## Problem statement
What lines of the material hold the string "without"? Pull each of them out.

## Available data
= = = =

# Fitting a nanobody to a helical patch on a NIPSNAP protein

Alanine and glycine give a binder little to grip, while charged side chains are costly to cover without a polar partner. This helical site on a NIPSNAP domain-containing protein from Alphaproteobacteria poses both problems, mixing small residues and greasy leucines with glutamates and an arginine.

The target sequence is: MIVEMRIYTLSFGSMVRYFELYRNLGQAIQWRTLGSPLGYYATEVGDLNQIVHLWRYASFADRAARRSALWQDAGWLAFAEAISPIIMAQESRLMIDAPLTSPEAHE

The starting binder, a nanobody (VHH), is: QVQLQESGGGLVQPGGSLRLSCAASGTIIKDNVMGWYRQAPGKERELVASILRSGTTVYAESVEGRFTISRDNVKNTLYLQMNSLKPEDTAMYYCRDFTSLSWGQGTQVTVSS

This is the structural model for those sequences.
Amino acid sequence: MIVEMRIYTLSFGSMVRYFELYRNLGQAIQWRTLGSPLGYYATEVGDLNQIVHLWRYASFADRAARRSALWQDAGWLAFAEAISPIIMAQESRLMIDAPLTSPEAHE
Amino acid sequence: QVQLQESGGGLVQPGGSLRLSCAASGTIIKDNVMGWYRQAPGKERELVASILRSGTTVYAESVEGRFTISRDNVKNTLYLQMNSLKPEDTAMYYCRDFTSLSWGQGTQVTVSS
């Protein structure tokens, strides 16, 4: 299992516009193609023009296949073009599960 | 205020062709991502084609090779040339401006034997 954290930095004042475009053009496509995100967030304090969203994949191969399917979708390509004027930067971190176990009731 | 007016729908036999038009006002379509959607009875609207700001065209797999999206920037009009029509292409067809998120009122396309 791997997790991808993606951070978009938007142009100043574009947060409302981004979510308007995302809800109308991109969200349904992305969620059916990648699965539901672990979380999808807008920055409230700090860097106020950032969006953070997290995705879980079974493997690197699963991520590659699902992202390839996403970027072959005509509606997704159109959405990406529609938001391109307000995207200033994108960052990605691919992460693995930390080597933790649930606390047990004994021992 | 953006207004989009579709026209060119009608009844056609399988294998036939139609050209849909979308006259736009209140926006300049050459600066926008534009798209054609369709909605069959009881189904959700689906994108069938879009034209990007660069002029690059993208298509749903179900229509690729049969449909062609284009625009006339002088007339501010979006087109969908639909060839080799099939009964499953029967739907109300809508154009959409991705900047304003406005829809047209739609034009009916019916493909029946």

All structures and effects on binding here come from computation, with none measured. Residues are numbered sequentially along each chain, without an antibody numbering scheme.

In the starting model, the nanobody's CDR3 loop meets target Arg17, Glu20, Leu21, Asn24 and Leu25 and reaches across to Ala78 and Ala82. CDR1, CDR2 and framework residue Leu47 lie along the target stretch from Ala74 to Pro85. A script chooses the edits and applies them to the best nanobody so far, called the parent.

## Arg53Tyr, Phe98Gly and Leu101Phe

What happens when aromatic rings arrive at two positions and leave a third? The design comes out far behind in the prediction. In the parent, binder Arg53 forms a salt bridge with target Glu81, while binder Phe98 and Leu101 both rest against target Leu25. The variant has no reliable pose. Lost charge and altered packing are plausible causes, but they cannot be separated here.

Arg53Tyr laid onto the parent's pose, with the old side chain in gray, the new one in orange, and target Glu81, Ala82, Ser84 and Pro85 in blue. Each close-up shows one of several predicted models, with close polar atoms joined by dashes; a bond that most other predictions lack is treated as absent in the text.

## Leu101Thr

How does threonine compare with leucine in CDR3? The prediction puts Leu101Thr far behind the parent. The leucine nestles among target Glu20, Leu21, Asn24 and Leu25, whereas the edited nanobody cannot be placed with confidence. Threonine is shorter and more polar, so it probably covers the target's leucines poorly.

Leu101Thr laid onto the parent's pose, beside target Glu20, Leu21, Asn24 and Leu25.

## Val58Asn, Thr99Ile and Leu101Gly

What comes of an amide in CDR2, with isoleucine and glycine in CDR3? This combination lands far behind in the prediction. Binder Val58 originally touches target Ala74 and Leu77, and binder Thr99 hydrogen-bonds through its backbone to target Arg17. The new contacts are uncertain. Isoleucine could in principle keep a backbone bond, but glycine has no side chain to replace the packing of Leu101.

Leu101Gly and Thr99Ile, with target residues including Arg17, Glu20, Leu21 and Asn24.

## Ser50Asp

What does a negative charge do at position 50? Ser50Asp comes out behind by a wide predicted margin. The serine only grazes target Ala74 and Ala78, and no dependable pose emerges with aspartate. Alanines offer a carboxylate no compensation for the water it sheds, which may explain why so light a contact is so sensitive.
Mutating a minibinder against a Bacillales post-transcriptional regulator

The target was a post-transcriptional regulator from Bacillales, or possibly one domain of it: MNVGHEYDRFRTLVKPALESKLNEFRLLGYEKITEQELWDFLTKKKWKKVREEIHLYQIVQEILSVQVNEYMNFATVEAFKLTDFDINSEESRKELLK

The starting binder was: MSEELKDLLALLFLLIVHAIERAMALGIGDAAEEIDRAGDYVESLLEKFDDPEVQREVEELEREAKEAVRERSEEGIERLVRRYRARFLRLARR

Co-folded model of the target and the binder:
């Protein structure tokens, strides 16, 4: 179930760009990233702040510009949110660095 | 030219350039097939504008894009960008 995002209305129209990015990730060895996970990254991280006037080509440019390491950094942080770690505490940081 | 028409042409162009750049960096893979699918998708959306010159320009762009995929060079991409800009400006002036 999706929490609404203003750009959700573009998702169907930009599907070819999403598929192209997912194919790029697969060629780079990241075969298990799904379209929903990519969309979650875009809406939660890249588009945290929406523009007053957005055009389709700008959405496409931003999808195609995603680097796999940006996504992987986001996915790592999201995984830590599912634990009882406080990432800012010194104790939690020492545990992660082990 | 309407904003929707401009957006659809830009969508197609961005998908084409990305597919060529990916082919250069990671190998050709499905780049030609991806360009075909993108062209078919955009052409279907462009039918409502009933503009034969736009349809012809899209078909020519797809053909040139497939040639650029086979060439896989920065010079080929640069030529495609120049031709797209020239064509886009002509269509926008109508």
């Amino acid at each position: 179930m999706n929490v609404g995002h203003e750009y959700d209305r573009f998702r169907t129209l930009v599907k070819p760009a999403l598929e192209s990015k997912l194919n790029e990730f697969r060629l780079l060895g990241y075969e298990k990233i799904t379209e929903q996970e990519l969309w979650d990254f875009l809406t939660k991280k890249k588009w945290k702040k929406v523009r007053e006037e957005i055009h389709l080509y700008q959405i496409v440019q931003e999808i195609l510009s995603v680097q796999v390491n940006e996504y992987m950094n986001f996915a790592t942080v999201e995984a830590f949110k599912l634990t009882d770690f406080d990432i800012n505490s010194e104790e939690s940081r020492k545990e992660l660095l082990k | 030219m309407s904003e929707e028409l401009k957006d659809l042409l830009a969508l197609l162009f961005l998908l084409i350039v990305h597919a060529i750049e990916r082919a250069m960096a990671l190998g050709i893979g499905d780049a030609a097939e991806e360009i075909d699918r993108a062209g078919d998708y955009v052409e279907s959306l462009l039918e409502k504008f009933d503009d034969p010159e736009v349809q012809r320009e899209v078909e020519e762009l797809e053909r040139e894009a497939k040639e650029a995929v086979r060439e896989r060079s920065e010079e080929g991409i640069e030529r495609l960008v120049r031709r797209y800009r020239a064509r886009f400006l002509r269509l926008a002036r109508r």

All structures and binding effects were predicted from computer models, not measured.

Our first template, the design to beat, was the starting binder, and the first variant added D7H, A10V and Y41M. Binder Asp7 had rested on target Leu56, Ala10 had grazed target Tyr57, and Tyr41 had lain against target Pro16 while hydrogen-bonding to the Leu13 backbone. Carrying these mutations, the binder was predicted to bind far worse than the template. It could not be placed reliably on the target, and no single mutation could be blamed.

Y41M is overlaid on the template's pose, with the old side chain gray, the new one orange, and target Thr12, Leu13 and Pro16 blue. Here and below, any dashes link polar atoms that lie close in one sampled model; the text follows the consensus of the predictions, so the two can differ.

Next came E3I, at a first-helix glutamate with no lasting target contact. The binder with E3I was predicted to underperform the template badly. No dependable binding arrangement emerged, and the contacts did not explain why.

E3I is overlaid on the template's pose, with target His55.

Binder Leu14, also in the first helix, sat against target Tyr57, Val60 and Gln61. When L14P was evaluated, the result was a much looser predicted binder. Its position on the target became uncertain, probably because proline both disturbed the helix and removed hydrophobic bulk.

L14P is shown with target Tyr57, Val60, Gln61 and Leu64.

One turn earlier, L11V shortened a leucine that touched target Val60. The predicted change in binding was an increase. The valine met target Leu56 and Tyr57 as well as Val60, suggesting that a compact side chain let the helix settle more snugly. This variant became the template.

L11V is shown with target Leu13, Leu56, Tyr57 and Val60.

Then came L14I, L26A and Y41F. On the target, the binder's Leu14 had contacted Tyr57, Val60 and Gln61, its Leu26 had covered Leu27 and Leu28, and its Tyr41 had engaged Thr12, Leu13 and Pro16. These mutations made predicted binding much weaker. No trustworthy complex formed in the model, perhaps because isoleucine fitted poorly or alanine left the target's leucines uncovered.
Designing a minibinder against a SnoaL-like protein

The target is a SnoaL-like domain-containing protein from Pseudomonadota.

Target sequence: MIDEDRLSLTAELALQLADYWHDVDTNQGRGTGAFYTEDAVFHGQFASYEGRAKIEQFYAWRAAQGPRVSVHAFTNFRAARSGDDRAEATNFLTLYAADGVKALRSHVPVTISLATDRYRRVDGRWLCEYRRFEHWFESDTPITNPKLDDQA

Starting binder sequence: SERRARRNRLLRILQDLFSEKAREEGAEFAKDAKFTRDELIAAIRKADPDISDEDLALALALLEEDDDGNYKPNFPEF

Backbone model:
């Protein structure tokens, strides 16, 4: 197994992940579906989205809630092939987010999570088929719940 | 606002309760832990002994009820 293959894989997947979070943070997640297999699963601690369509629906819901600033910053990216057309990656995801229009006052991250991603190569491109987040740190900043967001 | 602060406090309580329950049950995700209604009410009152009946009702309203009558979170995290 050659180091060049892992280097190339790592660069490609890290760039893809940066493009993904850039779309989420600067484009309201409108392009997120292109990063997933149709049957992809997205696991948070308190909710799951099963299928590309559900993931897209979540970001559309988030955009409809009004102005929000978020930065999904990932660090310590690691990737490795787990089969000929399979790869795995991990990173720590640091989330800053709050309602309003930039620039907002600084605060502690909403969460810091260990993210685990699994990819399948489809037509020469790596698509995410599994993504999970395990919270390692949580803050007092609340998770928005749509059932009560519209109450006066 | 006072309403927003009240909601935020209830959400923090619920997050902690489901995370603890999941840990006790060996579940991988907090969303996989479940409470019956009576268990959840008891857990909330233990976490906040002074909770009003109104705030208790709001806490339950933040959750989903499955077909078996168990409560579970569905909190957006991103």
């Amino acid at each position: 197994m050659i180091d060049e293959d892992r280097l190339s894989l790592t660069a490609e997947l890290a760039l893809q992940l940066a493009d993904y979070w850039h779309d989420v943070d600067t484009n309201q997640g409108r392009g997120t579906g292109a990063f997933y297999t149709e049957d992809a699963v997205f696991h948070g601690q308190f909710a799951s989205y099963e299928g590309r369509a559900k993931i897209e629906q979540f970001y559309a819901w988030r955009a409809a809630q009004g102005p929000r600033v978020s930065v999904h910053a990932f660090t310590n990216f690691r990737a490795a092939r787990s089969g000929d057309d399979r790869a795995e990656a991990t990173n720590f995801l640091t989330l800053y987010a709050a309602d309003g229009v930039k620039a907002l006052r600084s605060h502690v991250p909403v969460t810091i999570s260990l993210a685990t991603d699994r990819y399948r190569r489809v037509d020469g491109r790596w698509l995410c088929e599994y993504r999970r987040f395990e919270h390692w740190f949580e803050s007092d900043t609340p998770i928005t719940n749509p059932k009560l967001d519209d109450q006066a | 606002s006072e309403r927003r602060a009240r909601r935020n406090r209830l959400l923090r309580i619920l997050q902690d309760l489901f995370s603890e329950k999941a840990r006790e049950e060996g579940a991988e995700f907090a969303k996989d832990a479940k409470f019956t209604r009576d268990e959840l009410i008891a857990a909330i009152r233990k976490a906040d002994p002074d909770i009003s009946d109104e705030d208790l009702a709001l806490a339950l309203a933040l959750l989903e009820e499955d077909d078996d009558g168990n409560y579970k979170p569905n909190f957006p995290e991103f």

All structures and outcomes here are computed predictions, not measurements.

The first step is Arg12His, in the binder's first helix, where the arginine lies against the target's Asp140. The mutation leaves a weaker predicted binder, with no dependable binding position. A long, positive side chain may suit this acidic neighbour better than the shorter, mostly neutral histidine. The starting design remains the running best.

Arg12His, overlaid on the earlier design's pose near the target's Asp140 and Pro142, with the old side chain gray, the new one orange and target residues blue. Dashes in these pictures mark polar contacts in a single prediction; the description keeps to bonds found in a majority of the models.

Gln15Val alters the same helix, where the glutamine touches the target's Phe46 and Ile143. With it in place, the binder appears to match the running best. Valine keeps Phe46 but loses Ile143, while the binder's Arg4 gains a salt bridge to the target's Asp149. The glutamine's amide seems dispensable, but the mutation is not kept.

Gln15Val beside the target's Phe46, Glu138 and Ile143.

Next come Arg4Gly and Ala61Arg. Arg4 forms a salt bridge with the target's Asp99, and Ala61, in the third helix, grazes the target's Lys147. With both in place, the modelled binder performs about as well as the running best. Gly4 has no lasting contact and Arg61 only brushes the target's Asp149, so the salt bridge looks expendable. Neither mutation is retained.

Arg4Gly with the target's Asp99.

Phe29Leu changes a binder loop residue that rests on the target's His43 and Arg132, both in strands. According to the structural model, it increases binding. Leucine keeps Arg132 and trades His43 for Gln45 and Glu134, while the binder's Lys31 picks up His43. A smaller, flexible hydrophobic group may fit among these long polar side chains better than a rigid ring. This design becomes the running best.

= = = =

## Exercise response
Alanine and glycine give a binder little to grip, while charged side chains are costly to cover without a polar partner. This helical site on a NIPSNAP domain-containing protein from Alphaproteobacteria poses both problems, mixing small residues and greasy leucines with glutamates and an arginine.
All structures and effects on binding here come from computation, with none measured. Residues are numbered sequentially along each chain, without an antibody numbering scheme.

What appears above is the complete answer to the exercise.